==== Data shown ====

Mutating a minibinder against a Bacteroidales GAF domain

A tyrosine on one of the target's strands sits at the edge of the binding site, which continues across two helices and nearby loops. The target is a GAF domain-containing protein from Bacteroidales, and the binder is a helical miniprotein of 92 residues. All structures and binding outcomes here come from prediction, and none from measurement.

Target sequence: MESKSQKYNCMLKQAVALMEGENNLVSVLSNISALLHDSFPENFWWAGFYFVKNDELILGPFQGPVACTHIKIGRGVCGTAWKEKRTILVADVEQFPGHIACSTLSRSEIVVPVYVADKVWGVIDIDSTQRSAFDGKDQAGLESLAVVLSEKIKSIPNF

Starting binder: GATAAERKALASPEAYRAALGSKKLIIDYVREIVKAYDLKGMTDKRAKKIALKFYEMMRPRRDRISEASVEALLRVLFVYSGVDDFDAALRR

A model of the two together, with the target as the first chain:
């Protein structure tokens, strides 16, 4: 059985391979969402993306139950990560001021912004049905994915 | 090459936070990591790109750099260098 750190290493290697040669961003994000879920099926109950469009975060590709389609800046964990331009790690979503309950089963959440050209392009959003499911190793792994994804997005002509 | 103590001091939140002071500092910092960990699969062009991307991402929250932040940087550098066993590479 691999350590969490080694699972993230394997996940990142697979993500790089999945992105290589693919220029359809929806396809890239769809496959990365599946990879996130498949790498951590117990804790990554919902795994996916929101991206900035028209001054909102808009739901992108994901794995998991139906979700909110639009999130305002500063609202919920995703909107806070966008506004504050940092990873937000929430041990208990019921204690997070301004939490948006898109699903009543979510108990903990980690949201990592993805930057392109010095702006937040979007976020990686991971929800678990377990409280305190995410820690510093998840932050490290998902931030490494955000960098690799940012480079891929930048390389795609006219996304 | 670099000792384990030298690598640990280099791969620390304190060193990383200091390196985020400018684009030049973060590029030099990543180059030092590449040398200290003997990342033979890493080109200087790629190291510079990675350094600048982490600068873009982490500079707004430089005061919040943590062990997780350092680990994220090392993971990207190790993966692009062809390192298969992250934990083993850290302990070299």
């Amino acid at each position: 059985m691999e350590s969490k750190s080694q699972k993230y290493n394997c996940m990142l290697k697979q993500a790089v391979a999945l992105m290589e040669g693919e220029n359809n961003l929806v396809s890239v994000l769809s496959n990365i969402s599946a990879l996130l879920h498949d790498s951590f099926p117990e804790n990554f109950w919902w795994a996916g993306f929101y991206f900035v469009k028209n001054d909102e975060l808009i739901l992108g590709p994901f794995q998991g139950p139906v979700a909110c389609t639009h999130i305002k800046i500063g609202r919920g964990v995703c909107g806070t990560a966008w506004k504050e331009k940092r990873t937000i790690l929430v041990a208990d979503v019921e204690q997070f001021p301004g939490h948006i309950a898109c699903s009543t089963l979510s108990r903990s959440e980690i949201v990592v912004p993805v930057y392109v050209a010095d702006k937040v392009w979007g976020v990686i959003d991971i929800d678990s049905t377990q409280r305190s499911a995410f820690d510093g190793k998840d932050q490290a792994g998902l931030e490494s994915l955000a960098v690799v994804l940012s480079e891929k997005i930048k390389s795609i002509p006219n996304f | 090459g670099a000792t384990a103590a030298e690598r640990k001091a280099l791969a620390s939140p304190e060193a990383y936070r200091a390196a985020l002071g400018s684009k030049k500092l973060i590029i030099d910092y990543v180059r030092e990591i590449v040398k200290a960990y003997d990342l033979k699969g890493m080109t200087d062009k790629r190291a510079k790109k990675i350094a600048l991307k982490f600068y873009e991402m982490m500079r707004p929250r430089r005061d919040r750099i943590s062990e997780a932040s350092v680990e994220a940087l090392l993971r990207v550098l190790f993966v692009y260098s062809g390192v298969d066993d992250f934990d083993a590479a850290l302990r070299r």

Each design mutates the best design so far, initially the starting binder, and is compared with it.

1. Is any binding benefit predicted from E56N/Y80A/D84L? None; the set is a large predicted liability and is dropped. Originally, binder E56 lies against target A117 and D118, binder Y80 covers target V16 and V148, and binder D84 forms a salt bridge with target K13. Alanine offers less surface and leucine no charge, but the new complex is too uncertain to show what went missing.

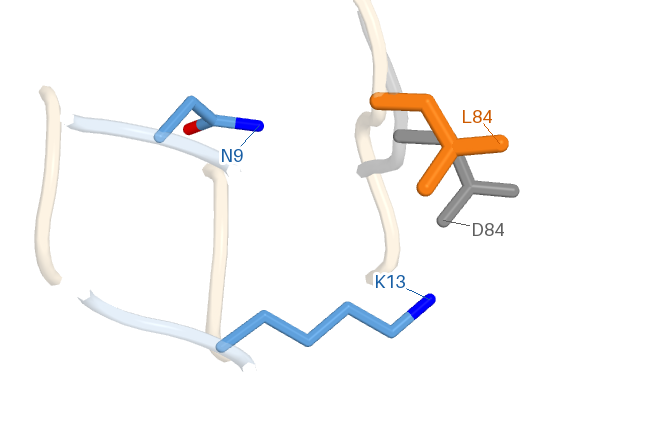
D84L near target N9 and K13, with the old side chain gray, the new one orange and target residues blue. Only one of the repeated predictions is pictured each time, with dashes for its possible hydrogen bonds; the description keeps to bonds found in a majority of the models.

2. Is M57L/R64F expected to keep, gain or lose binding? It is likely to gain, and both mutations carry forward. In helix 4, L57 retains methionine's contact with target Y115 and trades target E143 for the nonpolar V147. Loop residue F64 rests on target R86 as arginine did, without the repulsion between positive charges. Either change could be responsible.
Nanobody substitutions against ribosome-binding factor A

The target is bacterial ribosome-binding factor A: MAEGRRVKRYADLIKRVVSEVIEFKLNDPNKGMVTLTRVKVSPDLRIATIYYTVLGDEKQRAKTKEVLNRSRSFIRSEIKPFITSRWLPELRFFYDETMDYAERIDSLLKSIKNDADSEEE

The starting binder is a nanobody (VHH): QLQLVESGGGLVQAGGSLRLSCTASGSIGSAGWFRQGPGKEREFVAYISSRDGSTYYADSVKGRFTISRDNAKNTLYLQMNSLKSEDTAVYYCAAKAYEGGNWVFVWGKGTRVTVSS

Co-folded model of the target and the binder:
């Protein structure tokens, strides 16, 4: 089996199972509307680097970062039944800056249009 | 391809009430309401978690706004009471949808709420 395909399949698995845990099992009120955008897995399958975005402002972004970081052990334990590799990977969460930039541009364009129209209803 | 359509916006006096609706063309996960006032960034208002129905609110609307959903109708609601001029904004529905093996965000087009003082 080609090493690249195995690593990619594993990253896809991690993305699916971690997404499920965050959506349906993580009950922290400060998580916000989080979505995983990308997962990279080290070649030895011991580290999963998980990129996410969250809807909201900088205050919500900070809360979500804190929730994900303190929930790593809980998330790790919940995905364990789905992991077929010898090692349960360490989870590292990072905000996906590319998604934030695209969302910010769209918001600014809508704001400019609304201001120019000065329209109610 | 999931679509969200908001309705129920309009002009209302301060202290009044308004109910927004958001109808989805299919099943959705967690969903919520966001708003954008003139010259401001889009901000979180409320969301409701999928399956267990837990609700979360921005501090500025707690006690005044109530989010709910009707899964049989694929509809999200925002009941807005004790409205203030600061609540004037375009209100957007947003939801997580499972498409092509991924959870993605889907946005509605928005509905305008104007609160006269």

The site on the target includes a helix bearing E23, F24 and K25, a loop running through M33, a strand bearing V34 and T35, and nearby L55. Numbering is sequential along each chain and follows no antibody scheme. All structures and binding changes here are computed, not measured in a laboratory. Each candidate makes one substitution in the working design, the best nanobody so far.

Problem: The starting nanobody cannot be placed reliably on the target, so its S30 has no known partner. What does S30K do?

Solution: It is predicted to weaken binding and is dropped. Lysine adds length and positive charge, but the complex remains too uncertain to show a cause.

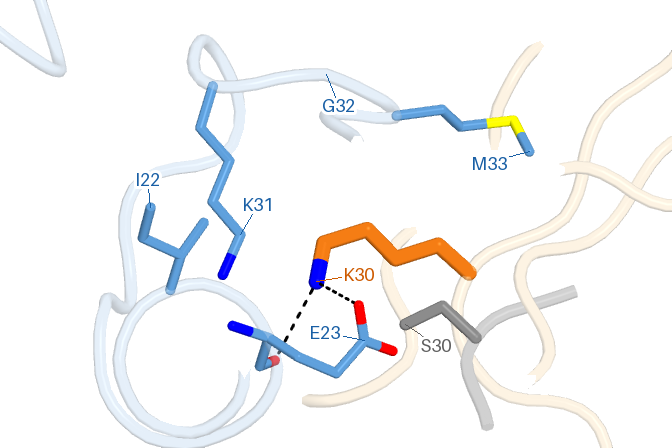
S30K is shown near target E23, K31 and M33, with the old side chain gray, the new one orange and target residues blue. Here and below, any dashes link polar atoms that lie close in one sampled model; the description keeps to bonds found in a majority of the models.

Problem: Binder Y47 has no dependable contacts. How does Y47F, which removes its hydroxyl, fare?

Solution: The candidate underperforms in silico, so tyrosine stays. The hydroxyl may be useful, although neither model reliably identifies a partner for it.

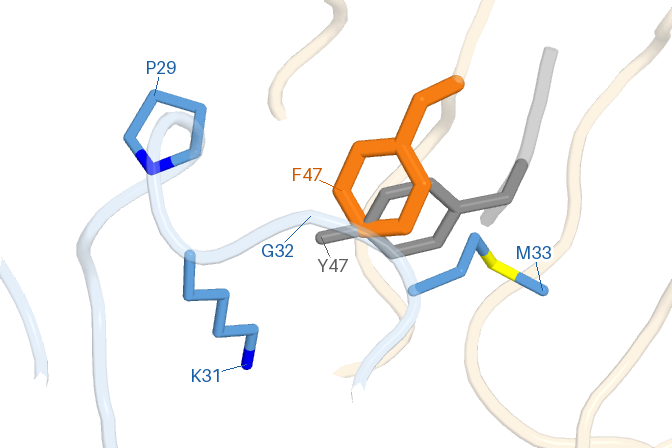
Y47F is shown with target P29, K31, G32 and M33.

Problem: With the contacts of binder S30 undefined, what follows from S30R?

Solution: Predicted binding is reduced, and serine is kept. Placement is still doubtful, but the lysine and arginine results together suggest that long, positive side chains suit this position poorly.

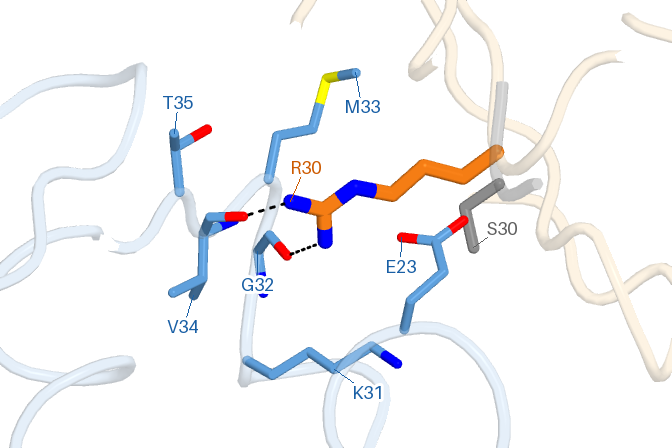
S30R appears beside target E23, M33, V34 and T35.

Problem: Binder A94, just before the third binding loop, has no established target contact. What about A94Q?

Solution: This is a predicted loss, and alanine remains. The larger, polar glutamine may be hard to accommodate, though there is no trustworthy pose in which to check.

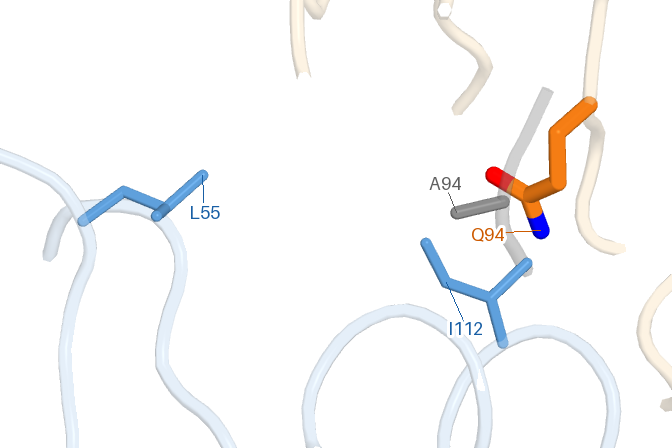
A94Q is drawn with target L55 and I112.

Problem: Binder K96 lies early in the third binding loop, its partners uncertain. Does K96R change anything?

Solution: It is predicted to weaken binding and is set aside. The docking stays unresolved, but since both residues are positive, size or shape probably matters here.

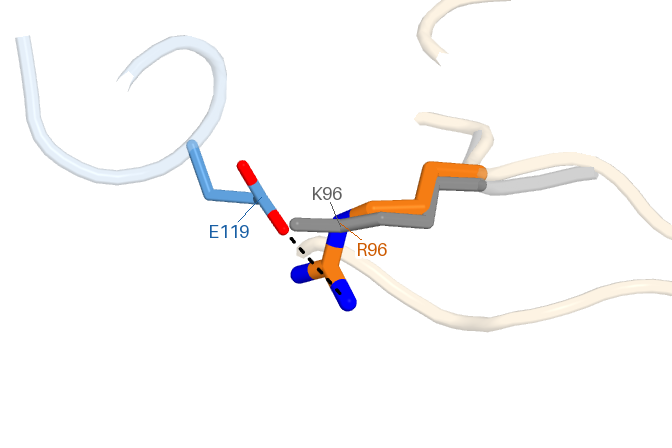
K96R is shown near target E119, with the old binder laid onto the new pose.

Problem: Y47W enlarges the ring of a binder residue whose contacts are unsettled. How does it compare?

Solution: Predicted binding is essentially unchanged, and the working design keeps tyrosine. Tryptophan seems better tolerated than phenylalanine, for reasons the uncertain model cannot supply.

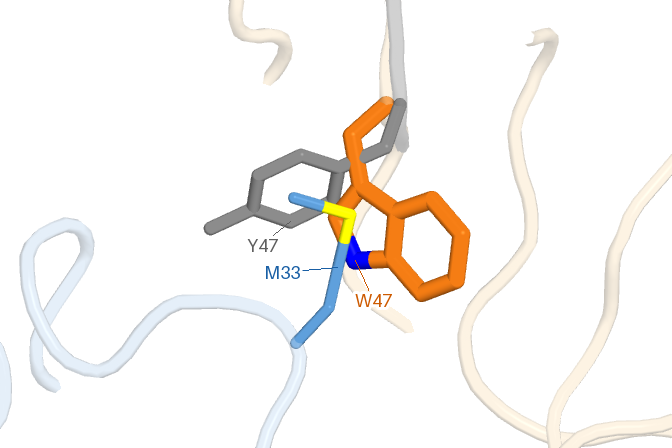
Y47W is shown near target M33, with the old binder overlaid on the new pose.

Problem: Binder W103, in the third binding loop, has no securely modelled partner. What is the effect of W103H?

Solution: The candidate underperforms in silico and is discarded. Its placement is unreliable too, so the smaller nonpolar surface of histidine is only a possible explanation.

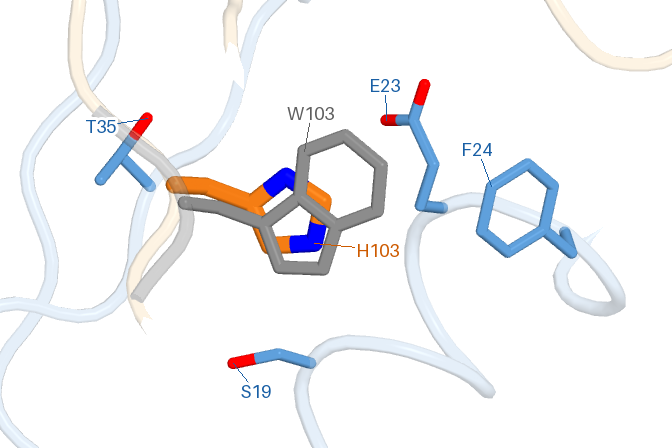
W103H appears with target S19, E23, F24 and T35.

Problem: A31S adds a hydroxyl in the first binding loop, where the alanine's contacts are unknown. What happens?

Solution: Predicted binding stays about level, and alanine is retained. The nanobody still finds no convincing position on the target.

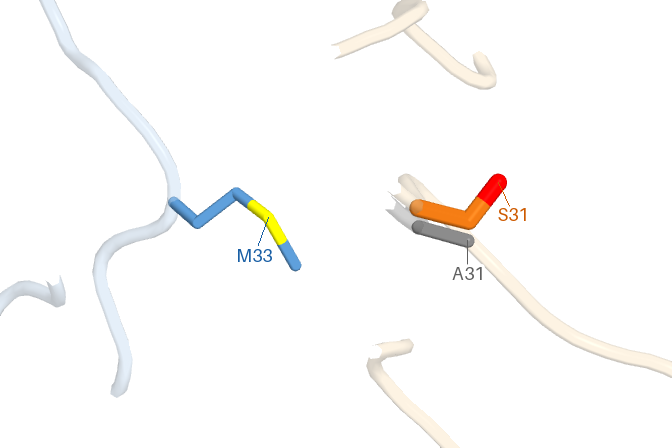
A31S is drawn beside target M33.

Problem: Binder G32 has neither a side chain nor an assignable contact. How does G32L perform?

====

**The problem**
In the data above, find each line that has the word "reliably" and copy it out.

**Output for this exercise**
Problem: The starting nanobody cannot be placed reliably on the target, so its S30 has no known partner. What does S30K do?
Solution: The candidate underperforms in silico, so tyrosine stays. The hydroxyl may be useful, although neither model reliably identifies a partner for it.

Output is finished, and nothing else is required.